Porque Considero importante para compreender o que se passa "Hoje" na Guiné-Bissau, aqui fica o escrito enviado por Luis Nabais, ainda que como ele diz, sem pedido de autorização para enviar a amigos.
Vitor Pereira
UM
ESCRITO DO EX-EMBAIXADOR NA GUINÉ, DR.FRANCISCO H DA SILVA.
MUITO
BOM
(AO
FRANCISCO, AINDA QUE SEM PEDIDO DE AUTORIZAÇÃO PARA ENVIAR A AMIGOS, QUE POR LÁ
ESTIVERAM,UM ABRAÇO)
LUIS
NABAIS
Para compreender a situação actual na Guiné-Bissau, algumas ideias-chave, numa brevíssima síntese:
Num Estado-falhado sem quaisquer tradições democráticas dignas desse nome, estamos perante uma reacção intempestiva por parte de um sector da caserna, maioritariamente balanta, a atitudes mais musculadas de Carlos Gomes Jr., ex-Primeiro-ministro e candidato presidencial mais votado, designadamente quando clamava por uma expressiva presença militar angolana no terreno, como garante (ou bóia de salvação) das débeis instituições guineenses. Na Guiné-Bissau, o Poder está, como sempre esteve, nos canos das espingardas e os balantas (30% da população), arredados do Poder, a bem ou a mal, desde os tempos da luta e no período pós-independência, por "Nino" Vieira e pelos seus próximos, aspiram a aí ascenderem em pleno e a beneficiarem materialmente de todas as benesses de que outros já usufruíram, no passado. Kumba Ialá, balanta, ex-Presidente da República, afastado por um golpe de Estado, deverá, agora, sentar-se na cadeira presidencial (ou se não o puder fazer já, fá-lo-á por interposta pessoa, aguardando melhores dias) através deste novo golpe de Estado. Vingança do chinês. O caminho, de ora em diante, estará, pois, aberto.

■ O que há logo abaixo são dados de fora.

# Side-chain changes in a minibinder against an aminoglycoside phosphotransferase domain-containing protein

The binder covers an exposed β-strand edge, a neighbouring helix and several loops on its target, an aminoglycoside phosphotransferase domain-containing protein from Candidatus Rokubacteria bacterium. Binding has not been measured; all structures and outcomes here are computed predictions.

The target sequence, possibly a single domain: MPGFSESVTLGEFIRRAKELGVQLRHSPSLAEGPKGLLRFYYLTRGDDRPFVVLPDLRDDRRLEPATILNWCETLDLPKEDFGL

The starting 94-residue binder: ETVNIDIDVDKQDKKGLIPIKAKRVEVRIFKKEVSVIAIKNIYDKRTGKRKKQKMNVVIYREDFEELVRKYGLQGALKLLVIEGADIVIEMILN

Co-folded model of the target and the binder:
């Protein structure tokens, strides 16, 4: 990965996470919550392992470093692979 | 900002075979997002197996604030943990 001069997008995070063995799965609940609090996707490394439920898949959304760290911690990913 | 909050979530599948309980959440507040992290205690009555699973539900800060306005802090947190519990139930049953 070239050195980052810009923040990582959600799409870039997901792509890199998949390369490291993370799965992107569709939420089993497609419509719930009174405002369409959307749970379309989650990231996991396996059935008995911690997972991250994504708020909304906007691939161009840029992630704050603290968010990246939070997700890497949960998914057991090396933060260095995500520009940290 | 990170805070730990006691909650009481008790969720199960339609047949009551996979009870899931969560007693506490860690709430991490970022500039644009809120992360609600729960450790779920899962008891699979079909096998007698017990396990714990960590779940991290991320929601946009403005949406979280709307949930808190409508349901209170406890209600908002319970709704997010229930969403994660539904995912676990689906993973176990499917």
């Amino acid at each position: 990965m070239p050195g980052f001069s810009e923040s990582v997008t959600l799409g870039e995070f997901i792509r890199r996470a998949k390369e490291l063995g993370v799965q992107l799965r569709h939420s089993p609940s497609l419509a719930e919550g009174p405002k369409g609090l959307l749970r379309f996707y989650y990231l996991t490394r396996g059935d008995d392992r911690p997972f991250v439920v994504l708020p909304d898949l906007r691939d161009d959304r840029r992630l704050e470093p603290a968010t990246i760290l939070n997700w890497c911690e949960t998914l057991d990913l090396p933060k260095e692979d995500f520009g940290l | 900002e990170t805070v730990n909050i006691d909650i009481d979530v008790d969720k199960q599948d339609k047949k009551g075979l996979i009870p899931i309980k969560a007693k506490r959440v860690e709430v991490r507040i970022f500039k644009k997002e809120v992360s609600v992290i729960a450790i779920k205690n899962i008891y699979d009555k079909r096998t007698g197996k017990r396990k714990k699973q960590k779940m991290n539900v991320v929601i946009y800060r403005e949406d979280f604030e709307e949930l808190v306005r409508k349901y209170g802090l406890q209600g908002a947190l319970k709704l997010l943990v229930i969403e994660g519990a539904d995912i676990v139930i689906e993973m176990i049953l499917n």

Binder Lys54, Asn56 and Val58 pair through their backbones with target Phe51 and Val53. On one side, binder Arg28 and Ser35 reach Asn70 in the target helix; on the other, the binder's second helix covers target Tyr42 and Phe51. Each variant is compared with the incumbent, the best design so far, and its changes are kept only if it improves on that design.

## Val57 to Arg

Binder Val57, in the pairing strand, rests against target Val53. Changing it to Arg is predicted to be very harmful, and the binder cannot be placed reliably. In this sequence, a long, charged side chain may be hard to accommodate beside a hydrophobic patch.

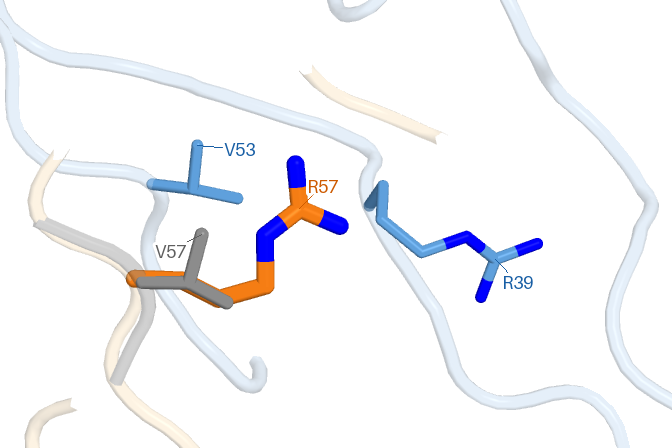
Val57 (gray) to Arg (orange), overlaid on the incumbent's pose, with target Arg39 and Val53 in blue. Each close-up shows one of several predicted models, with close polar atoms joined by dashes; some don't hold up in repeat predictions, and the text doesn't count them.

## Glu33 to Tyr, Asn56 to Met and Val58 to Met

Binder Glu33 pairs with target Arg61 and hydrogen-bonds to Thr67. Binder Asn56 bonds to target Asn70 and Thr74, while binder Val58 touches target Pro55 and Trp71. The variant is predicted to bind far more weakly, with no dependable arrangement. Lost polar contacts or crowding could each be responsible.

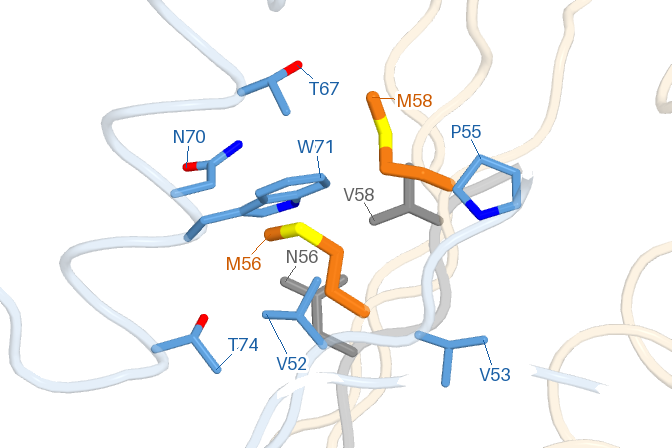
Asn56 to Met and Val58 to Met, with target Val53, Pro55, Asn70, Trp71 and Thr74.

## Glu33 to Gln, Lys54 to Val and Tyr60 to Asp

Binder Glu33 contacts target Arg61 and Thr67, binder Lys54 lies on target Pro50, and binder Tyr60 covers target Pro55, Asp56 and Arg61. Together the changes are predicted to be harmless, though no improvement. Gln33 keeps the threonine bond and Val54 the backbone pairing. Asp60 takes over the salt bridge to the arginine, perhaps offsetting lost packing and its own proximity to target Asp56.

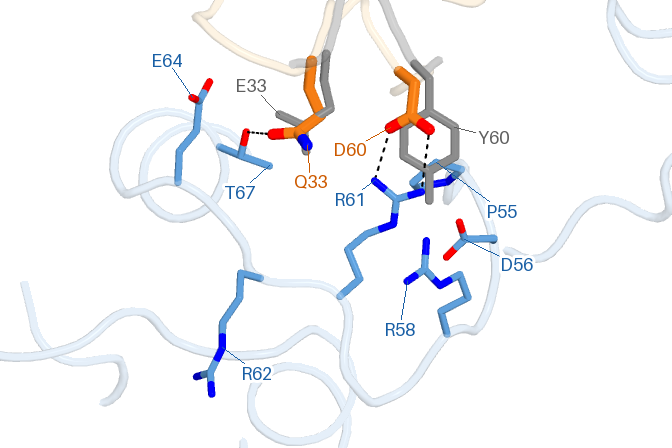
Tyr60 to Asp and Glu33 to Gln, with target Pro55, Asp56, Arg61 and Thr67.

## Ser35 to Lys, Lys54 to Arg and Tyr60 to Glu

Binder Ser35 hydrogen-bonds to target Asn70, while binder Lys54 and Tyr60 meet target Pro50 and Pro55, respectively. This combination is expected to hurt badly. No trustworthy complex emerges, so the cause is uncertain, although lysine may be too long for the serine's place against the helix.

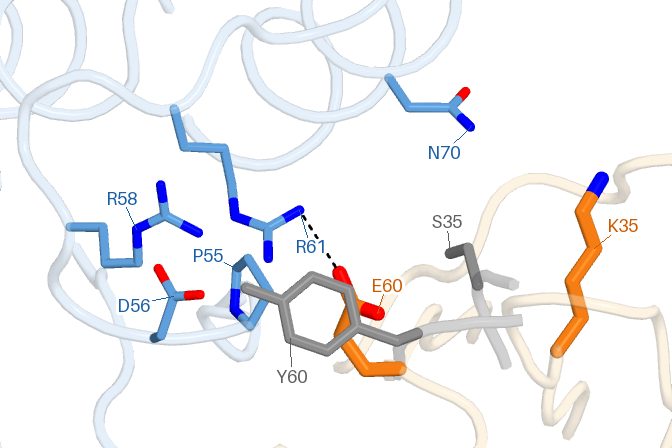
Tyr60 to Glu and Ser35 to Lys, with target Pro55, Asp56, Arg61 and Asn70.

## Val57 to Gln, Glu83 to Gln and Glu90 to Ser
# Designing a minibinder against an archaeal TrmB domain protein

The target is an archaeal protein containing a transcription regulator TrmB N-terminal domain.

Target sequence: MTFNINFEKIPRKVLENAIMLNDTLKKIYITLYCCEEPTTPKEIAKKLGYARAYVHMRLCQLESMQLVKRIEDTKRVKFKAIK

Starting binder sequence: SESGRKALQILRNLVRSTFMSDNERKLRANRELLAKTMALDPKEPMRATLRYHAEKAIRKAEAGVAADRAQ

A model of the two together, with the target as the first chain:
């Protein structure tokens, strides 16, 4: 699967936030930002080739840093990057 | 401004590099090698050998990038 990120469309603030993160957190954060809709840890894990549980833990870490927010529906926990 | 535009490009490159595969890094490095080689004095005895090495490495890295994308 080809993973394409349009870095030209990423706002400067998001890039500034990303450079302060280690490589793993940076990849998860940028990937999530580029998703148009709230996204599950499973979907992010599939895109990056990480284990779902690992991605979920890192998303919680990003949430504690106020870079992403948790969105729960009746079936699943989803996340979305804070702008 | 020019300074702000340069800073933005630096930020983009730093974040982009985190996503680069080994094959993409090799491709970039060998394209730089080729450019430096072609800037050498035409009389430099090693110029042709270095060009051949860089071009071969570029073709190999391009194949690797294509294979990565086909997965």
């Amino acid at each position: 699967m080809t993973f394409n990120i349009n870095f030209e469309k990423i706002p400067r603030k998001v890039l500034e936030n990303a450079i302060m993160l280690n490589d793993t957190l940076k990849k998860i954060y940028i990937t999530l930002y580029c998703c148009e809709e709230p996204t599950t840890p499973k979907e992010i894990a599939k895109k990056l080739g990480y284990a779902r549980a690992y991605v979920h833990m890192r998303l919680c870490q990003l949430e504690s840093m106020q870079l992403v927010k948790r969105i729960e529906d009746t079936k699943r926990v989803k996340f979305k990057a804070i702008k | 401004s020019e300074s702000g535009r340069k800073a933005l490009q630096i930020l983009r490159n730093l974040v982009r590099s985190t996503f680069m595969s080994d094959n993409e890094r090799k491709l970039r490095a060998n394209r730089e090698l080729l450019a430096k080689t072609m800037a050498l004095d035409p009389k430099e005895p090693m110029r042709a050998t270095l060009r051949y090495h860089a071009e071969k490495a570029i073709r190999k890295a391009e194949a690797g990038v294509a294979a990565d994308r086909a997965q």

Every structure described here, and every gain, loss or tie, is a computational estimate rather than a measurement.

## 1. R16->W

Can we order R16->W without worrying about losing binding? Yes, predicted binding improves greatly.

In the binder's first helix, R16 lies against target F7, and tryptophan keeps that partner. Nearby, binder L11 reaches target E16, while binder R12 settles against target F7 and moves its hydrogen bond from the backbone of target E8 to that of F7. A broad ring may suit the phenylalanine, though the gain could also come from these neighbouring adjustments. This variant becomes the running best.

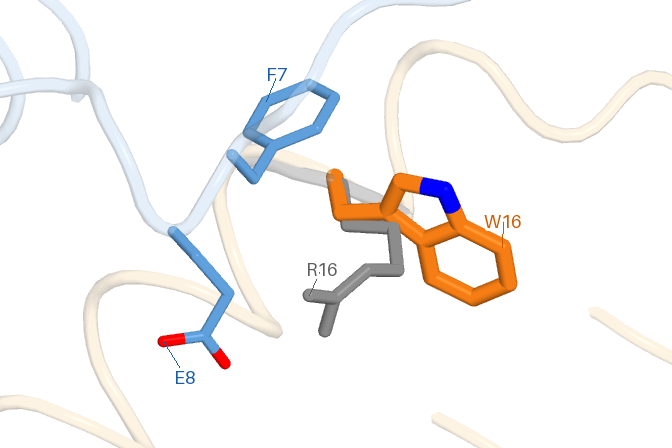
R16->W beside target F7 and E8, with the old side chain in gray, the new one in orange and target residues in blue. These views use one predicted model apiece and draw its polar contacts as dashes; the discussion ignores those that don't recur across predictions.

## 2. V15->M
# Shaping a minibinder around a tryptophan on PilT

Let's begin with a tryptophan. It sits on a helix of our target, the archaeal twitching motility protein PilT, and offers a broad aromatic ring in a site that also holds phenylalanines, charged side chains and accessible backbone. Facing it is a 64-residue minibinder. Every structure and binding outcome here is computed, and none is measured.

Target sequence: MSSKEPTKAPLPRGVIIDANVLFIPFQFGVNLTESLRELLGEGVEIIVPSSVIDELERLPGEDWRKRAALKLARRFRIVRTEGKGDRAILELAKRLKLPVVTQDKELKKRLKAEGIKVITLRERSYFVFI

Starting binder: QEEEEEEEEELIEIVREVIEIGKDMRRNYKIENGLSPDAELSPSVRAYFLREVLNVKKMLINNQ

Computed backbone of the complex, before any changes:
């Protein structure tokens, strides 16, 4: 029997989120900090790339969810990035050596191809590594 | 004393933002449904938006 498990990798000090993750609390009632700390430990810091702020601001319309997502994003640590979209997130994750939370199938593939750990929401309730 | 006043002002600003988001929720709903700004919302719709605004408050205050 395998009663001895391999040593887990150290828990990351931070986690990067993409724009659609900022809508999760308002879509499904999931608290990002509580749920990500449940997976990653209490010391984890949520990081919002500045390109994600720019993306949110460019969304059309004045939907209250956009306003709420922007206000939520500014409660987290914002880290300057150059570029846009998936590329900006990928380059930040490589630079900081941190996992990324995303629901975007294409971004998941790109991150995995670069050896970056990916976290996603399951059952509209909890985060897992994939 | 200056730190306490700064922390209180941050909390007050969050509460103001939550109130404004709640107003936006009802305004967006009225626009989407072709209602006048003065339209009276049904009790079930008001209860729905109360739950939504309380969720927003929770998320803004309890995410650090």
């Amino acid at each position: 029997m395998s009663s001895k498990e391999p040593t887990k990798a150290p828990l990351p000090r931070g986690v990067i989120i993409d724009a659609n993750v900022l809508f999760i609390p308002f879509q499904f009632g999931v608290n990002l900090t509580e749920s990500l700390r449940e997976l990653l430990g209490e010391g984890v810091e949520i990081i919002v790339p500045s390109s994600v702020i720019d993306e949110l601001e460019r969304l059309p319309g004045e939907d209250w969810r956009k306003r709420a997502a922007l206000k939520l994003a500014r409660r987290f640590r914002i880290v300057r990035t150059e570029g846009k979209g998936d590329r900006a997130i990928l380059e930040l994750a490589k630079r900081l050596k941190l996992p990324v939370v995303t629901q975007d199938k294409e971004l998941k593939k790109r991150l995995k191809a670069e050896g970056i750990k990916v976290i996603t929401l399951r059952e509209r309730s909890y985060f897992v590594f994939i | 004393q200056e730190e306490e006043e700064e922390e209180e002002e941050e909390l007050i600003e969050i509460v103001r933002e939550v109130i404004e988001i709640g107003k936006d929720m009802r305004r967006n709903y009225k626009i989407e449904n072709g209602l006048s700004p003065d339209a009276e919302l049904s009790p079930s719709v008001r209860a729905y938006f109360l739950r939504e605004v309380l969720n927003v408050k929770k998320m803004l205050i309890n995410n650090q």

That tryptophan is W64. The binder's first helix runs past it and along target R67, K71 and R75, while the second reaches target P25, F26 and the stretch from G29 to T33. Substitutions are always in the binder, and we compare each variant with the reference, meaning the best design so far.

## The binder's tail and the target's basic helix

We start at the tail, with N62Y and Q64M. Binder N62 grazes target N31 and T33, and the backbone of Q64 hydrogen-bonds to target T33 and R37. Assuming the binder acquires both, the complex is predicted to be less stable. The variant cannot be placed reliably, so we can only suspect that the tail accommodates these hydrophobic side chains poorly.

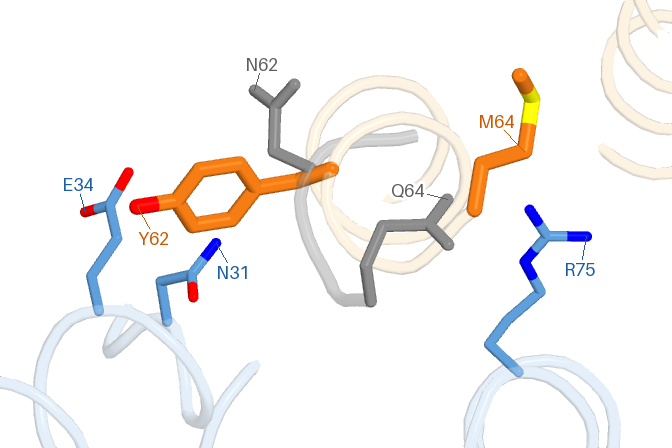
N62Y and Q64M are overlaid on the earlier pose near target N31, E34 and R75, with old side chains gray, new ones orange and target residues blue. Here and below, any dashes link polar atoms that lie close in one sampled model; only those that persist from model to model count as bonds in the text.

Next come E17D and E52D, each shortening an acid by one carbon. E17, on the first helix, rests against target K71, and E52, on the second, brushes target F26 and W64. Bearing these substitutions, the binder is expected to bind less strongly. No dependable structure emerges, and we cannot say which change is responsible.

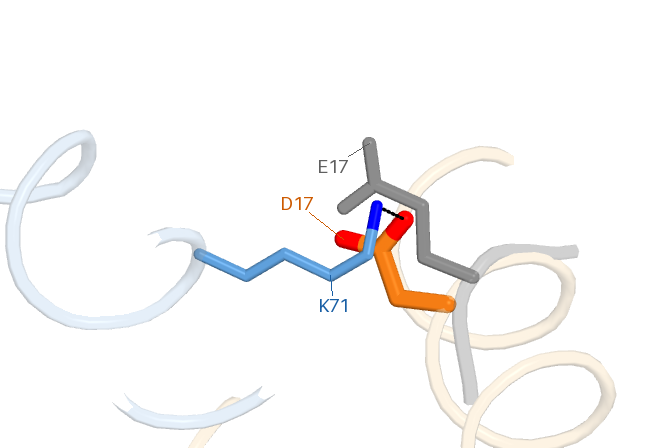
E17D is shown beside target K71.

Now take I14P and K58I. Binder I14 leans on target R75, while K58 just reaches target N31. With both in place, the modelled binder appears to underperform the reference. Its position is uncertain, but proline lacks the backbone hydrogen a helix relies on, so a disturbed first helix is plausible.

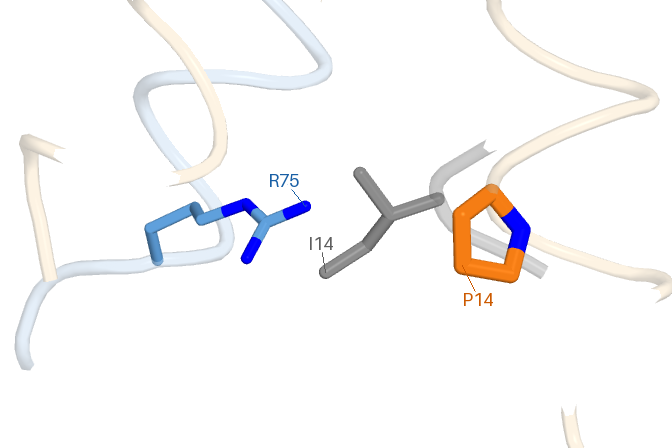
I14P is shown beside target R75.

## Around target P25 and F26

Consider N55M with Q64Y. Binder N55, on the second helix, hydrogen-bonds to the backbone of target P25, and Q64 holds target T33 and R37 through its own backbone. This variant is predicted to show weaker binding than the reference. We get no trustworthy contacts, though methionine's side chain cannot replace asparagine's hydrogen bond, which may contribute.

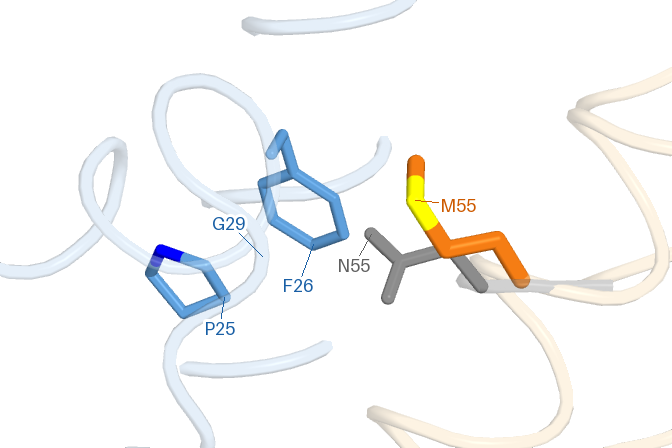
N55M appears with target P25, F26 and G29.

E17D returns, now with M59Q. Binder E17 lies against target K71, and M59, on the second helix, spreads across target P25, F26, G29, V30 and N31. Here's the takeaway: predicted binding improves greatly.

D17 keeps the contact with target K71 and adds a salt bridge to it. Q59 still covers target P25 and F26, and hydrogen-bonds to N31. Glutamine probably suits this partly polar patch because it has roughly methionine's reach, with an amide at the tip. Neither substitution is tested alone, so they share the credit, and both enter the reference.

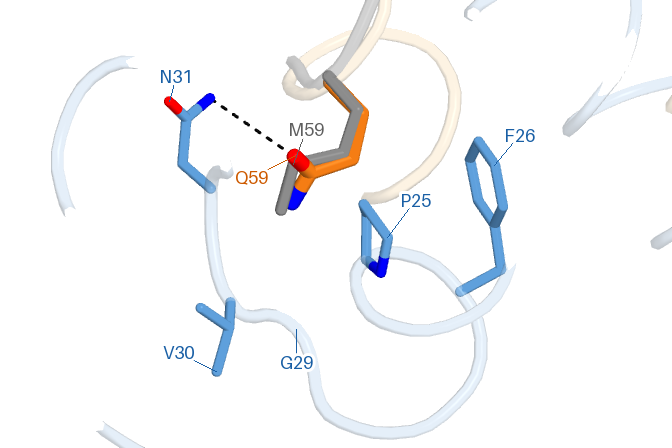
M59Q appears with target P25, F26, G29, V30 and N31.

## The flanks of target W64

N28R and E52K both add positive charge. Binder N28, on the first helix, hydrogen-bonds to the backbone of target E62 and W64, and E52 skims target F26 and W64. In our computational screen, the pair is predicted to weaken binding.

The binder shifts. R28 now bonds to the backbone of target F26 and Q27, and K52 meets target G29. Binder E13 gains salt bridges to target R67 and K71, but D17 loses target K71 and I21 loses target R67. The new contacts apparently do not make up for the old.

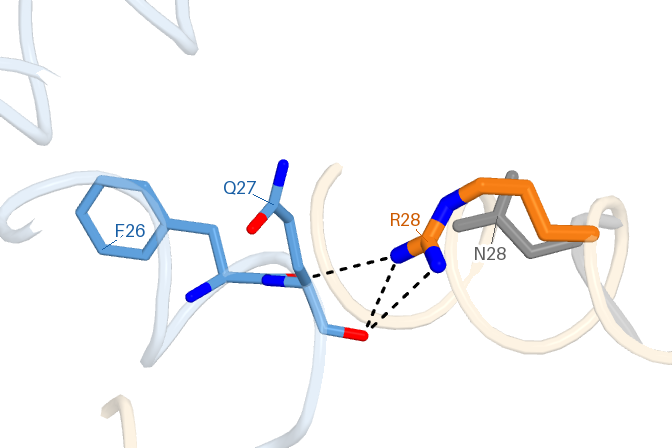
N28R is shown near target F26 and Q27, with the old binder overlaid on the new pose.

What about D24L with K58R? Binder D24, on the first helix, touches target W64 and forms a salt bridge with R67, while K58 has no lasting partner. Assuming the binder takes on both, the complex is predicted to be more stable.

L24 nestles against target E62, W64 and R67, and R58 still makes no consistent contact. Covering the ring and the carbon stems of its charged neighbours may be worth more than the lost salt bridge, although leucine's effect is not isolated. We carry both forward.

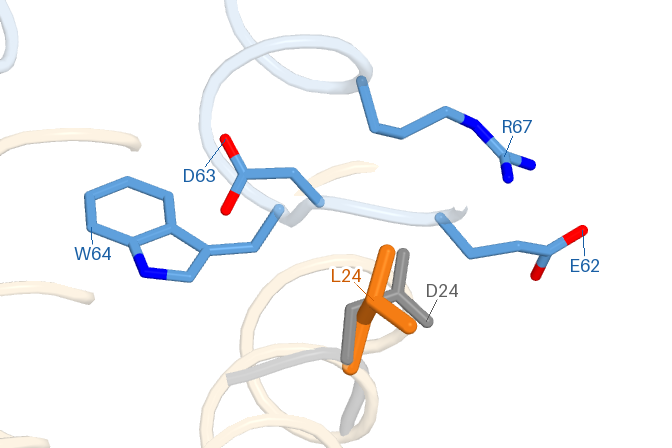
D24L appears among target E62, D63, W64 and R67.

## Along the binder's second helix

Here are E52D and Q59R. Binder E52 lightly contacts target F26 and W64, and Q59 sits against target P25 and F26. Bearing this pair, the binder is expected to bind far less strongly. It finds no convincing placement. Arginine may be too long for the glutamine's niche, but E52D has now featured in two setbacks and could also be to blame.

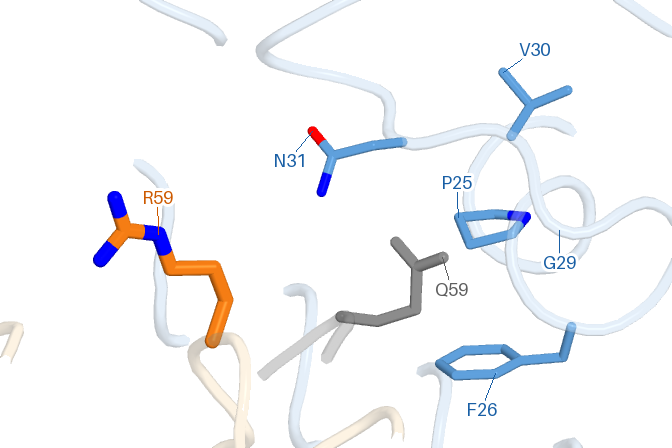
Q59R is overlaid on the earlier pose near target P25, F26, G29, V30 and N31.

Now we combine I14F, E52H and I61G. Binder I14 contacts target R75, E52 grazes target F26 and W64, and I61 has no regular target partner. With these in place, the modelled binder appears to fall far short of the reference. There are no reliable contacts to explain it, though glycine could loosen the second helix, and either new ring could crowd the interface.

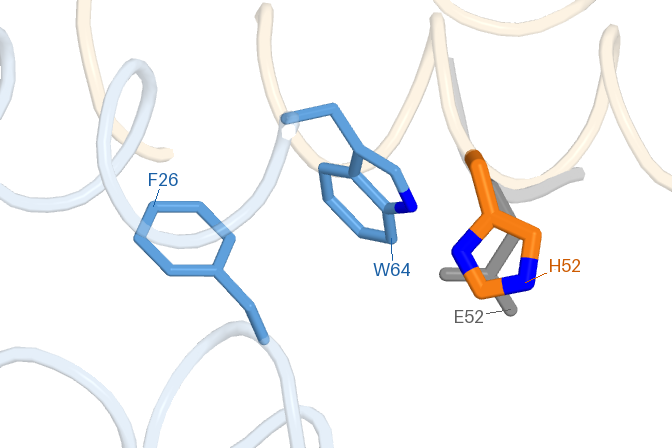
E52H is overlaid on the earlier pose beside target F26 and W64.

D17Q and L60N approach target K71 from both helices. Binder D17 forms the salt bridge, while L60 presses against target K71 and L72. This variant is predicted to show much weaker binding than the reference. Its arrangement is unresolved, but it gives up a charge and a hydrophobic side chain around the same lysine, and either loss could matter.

No país miserável que é a Guiné-Bissau, os militares golpistas vão poder comer não só as migalhas sobrantes do fraco orçamento guineense e do que houver da cooperação internacional, mas, principalmente, do lucrativo tráfico de droga. O PAIGC já não existe há muito tempo, desde que foi desmantelado por "Nino" Vieira e esfrangalhado pela tropa. A sua pretendida recomposição com Malan Bacai Sanhá e, agora, com Carlos Gomes Jr. não foi mais que uma miragem. Pretende renascer das cinzas e resistir. Conseguirá? Nesta matéria, tenho as mais fundadas dúvidas
A aposta decidida no tribalismo, que, aliás, não é de hoje, num país, do tamanho da Bélgica, com mais de 30 etnias e 22 línguas nacionais, tal como preconizada por Kumba Ialá, António Injai e pelos golpistas dará origem, a médio ou a longo prazo, a um inevitável banho de sangue.
E quem
é que tem influência na Guiné-Bissau, Portugal? A França? Ou a Colômbia dos
senhores da droga?
O
tempo, como é óbvio, confirmará ou infirmará estas teses e dará resposta às
questões suscitadas.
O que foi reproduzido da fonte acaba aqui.